Within the records, how many lines hold the word "Repeated"? State that number alone.

[Records from a collection]
################
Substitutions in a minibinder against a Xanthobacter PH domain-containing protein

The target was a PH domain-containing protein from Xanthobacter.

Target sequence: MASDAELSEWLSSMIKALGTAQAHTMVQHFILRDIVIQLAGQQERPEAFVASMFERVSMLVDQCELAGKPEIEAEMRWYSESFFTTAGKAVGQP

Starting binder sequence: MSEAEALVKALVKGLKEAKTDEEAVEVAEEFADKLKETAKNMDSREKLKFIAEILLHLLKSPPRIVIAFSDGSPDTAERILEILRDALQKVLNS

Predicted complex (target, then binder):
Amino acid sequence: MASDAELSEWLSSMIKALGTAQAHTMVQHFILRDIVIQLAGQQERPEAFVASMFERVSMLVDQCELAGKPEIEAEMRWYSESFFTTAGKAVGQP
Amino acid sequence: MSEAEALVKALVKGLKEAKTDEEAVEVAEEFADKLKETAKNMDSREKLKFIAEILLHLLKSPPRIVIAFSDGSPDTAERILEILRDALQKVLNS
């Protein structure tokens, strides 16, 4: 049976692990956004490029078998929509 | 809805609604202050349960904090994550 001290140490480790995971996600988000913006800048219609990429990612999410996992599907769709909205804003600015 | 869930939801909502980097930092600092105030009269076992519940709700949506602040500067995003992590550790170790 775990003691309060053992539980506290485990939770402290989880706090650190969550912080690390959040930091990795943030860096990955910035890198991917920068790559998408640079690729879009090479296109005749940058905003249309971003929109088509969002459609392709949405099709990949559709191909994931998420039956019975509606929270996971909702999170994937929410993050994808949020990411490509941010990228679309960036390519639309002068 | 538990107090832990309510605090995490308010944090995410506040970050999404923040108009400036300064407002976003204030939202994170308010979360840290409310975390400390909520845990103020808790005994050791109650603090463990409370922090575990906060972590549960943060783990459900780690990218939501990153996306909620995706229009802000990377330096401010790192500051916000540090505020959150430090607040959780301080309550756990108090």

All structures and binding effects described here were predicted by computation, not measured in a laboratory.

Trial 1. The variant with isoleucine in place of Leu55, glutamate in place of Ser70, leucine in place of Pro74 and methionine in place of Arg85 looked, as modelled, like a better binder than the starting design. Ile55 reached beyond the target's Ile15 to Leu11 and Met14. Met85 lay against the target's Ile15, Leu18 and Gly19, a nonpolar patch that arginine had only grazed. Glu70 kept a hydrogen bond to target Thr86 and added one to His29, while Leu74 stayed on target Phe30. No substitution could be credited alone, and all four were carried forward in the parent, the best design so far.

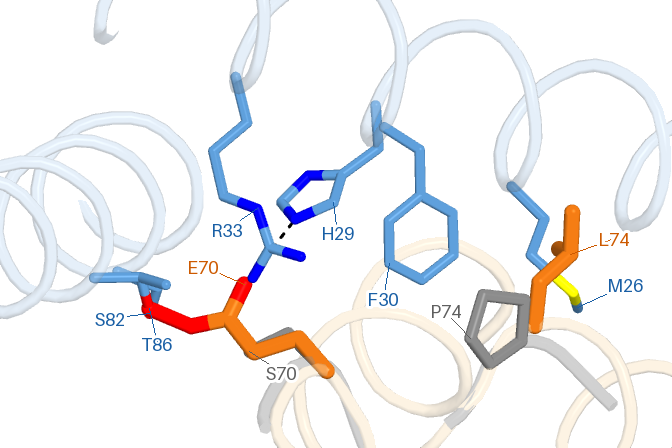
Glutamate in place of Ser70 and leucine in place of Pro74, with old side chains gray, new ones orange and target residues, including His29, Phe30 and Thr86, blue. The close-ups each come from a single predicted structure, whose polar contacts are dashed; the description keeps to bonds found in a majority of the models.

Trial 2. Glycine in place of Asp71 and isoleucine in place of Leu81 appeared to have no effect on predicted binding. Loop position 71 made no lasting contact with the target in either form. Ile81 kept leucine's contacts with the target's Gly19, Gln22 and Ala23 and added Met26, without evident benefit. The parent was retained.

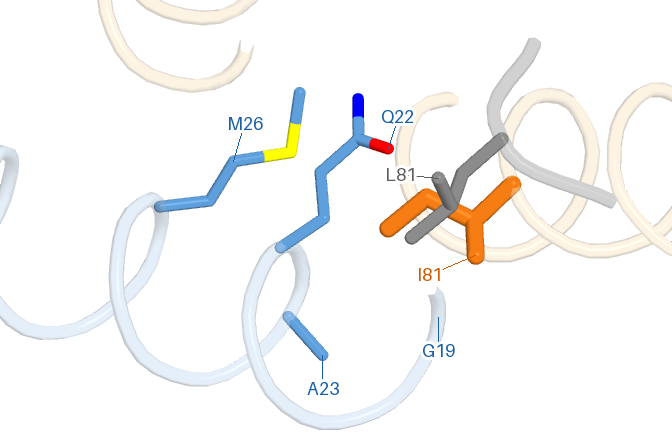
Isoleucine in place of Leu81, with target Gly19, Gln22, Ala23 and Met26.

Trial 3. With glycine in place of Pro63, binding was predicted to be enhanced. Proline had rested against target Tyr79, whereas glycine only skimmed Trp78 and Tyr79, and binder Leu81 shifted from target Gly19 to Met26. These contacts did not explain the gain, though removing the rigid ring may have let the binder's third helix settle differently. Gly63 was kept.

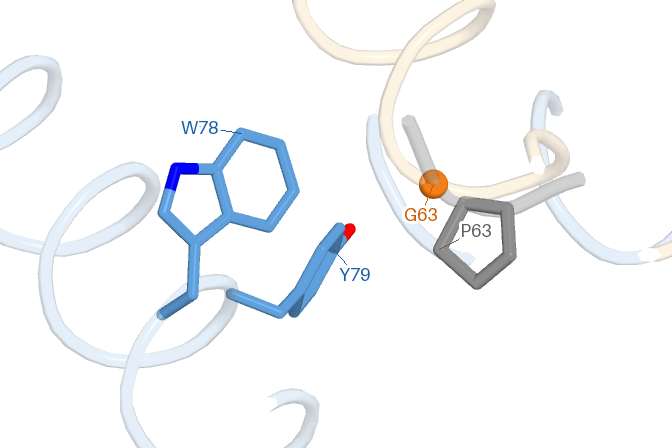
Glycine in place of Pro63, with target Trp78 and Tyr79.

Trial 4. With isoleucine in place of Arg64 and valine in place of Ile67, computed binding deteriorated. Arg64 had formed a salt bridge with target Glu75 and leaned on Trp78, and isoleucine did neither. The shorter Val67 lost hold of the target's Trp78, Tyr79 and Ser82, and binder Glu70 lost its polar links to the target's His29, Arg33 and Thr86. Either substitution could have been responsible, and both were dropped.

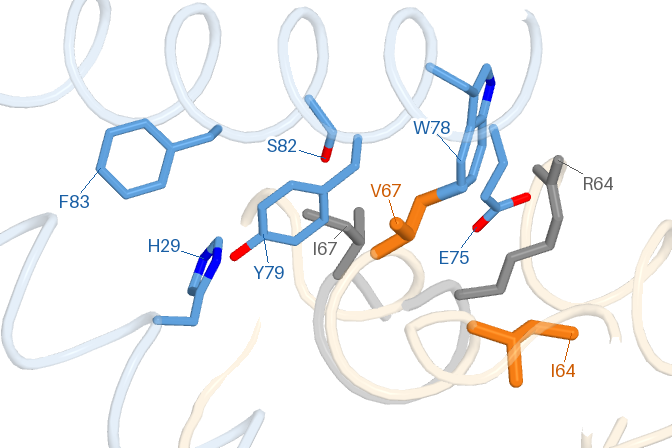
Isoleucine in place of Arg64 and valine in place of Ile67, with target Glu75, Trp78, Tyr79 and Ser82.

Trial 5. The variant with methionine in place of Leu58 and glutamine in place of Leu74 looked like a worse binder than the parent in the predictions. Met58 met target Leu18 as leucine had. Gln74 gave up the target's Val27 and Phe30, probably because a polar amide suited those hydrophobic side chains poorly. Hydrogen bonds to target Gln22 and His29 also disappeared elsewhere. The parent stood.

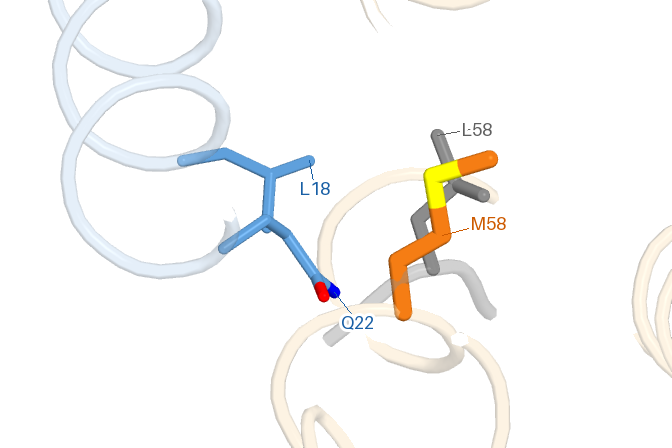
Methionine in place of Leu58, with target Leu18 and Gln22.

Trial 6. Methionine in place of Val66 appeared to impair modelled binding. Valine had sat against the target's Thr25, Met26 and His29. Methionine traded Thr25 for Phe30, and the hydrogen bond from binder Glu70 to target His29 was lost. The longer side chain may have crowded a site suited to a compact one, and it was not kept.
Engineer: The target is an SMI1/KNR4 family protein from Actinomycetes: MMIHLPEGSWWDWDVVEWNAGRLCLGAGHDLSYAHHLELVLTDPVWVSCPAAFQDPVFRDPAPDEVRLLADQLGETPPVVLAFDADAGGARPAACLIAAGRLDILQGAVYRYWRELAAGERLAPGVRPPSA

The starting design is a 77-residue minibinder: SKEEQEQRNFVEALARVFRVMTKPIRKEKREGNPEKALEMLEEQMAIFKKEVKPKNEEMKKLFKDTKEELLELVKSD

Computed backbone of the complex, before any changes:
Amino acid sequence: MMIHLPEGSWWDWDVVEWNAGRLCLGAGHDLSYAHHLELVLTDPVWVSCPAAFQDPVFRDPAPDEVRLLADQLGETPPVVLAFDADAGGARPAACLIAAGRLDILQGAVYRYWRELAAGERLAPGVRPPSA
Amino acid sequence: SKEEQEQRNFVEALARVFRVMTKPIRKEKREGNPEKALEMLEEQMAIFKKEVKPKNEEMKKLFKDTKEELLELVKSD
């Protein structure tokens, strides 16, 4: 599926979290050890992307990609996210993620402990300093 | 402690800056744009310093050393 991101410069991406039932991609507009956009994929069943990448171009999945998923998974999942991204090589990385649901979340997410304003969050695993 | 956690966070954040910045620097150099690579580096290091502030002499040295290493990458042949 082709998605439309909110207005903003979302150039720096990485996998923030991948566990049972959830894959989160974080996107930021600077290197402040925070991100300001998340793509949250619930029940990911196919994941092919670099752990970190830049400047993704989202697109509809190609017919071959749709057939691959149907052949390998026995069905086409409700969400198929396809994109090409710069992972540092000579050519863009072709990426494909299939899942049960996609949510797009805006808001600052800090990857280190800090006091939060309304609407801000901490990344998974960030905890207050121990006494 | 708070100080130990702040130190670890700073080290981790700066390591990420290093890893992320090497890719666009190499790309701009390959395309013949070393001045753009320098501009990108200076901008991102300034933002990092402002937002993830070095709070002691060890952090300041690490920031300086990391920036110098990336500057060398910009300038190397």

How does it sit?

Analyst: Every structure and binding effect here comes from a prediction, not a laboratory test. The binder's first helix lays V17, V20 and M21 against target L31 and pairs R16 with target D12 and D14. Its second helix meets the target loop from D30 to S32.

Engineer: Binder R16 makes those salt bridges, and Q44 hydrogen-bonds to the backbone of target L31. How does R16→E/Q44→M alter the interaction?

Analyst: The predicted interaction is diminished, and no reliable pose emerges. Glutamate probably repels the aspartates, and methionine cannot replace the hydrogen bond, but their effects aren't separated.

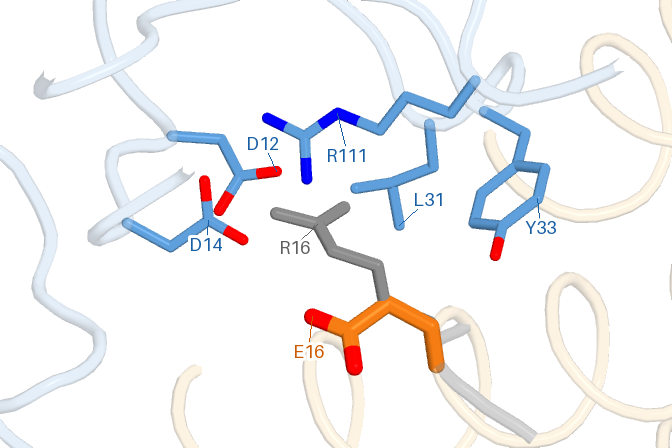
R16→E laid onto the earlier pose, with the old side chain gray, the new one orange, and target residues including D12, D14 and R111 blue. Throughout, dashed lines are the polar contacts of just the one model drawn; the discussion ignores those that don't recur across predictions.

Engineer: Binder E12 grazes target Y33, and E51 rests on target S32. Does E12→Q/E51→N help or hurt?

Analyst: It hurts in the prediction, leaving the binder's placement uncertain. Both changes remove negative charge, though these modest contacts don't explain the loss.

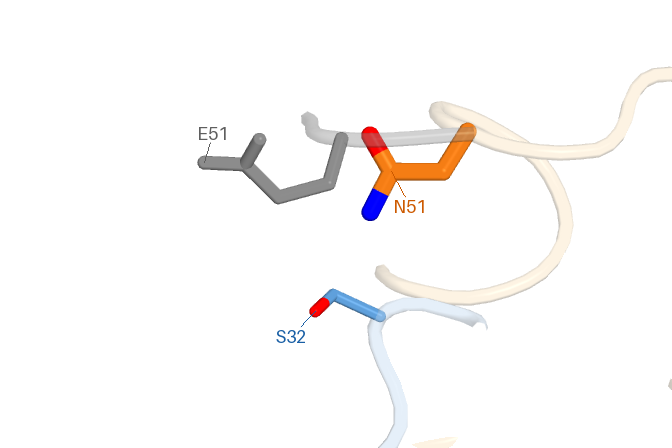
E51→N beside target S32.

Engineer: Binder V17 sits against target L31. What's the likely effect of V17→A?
################
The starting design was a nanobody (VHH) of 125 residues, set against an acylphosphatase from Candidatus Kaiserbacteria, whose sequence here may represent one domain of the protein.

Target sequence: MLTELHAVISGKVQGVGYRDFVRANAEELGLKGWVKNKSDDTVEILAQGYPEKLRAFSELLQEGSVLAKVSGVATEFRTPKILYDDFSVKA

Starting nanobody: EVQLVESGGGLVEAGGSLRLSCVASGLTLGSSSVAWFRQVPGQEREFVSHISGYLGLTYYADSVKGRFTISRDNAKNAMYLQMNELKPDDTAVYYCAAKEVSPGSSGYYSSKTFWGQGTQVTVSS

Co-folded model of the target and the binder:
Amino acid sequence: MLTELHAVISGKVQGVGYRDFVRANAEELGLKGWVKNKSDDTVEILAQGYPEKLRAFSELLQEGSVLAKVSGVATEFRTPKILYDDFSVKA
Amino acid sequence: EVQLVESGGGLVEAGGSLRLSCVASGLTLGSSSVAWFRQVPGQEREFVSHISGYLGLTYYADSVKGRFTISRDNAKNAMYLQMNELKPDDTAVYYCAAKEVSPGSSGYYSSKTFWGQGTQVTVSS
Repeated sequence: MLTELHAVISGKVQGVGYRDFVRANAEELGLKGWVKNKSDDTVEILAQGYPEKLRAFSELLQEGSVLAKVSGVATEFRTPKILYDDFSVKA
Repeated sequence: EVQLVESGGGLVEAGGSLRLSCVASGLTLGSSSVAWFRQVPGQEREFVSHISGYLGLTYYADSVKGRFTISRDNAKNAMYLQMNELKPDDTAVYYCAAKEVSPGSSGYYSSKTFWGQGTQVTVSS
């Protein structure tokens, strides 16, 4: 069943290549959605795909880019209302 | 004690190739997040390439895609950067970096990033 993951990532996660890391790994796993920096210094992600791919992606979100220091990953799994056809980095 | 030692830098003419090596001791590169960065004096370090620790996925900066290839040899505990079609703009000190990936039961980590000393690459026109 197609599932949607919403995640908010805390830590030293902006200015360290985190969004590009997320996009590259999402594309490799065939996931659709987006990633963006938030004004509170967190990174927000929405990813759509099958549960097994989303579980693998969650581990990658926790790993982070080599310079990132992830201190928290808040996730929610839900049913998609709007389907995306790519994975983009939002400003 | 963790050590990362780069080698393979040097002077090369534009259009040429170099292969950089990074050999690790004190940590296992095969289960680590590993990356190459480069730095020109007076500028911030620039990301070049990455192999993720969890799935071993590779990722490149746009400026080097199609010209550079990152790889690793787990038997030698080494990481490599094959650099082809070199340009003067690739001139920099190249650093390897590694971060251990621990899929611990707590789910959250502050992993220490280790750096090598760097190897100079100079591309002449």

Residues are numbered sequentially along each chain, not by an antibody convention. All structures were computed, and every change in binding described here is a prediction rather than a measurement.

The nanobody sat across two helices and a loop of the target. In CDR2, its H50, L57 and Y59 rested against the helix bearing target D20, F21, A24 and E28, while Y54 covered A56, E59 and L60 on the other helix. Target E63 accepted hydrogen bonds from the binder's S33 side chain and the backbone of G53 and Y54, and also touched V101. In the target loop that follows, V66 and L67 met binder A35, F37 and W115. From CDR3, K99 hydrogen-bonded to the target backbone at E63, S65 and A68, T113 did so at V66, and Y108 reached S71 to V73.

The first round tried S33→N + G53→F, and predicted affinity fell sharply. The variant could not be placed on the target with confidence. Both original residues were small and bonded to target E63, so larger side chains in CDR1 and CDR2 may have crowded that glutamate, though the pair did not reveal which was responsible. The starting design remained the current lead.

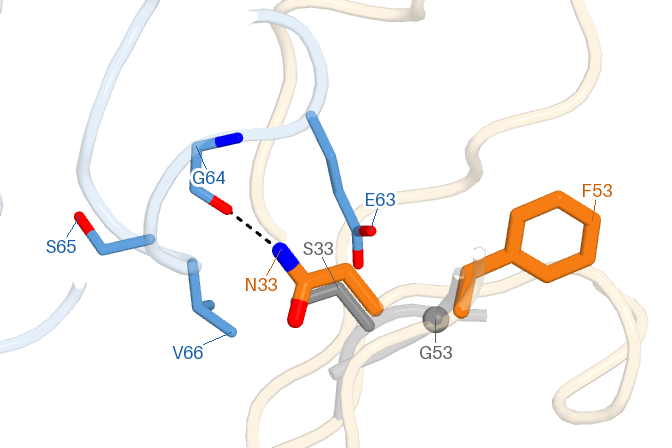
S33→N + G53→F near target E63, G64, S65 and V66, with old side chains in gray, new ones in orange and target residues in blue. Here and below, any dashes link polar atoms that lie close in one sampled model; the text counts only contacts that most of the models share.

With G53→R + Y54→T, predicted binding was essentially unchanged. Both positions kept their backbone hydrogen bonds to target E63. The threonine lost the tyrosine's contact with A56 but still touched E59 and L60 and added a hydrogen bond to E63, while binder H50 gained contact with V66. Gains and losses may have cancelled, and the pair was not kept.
################
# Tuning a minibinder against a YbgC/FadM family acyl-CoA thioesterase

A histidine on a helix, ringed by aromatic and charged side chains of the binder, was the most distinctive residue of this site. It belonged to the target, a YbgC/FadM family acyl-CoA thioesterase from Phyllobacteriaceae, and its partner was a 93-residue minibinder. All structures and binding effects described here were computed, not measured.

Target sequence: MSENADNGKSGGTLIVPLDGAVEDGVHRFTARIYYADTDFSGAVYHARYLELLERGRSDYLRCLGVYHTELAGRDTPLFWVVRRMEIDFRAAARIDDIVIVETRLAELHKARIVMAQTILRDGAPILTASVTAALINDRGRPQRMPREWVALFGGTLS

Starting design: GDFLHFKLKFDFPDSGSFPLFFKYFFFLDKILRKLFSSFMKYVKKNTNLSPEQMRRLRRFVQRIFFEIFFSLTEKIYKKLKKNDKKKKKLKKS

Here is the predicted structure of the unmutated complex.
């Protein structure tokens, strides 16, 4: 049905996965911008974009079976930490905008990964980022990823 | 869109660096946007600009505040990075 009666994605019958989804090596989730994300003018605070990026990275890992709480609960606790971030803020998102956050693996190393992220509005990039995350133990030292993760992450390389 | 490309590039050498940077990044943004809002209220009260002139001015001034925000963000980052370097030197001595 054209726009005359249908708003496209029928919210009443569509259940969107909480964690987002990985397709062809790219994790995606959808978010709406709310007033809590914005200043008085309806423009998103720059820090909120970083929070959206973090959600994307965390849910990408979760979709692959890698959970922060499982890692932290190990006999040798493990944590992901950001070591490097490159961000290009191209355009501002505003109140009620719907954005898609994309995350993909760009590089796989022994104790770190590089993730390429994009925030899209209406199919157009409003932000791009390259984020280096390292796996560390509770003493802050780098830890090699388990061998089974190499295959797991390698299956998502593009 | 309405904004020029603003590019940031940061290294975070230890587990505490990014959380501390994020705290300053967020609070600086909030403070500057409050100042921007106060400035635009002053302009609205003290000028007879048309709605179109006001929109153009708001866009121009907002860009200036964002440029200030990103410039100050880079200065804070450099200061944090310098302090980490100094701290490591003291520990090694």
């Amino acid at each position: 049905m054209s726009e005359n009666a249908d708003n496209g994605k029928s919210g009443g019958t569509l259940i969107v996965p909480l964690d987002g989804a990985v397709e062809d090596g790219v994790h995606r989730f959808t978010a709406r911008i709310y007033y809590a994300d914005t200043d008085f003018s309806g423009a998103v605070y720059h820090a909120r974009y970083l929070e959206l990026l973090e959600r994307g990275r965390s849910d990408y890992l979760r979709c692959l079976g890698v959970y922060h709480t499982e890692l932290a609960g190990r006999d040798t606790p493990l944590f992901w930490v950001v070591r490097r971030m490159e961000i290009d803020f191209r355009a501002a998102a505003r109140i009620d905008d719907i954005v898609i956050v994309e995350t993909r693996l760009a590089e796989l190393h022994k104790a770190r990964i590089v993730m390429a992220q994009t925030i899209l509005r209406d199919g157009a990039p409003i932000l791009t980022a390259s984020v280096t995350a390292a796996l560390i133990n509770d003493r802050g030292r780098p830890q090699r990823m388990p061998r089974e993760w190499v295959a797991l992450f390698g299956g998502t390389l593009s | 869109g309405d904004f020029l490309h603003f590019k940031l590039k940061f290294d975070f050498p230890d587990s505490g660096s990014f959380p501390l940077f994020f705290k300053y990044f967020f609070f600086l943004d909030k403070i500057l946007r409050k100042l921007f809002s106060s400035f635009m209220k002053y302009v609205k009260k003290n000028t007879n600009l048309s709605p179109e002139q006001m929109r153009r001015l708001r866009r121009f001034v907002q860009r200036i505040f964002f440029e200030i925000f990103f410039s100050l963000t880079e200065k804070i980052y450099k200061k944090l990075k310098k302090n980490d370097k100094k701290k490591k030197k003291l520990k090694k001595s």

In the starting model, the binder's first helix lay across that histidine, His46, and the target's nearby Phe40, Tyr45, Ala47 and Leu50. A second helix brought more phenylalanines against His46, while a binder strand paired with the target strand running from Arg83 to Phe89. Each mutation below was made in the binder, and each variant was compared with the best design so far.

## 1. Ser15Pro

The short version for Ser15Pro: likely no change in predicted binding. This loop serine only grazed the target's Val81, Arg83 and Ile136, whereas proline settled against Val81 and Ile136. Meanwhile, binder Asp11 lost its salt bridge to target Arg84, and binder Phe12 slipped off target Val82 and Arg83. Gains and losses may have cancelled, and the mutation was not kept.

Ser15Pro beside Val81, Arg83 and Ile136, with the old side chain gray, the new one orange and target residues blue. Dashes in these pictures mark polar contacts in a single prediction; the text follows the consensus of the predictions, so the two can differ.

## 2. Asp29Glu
################
- _Reply to the exercise_
2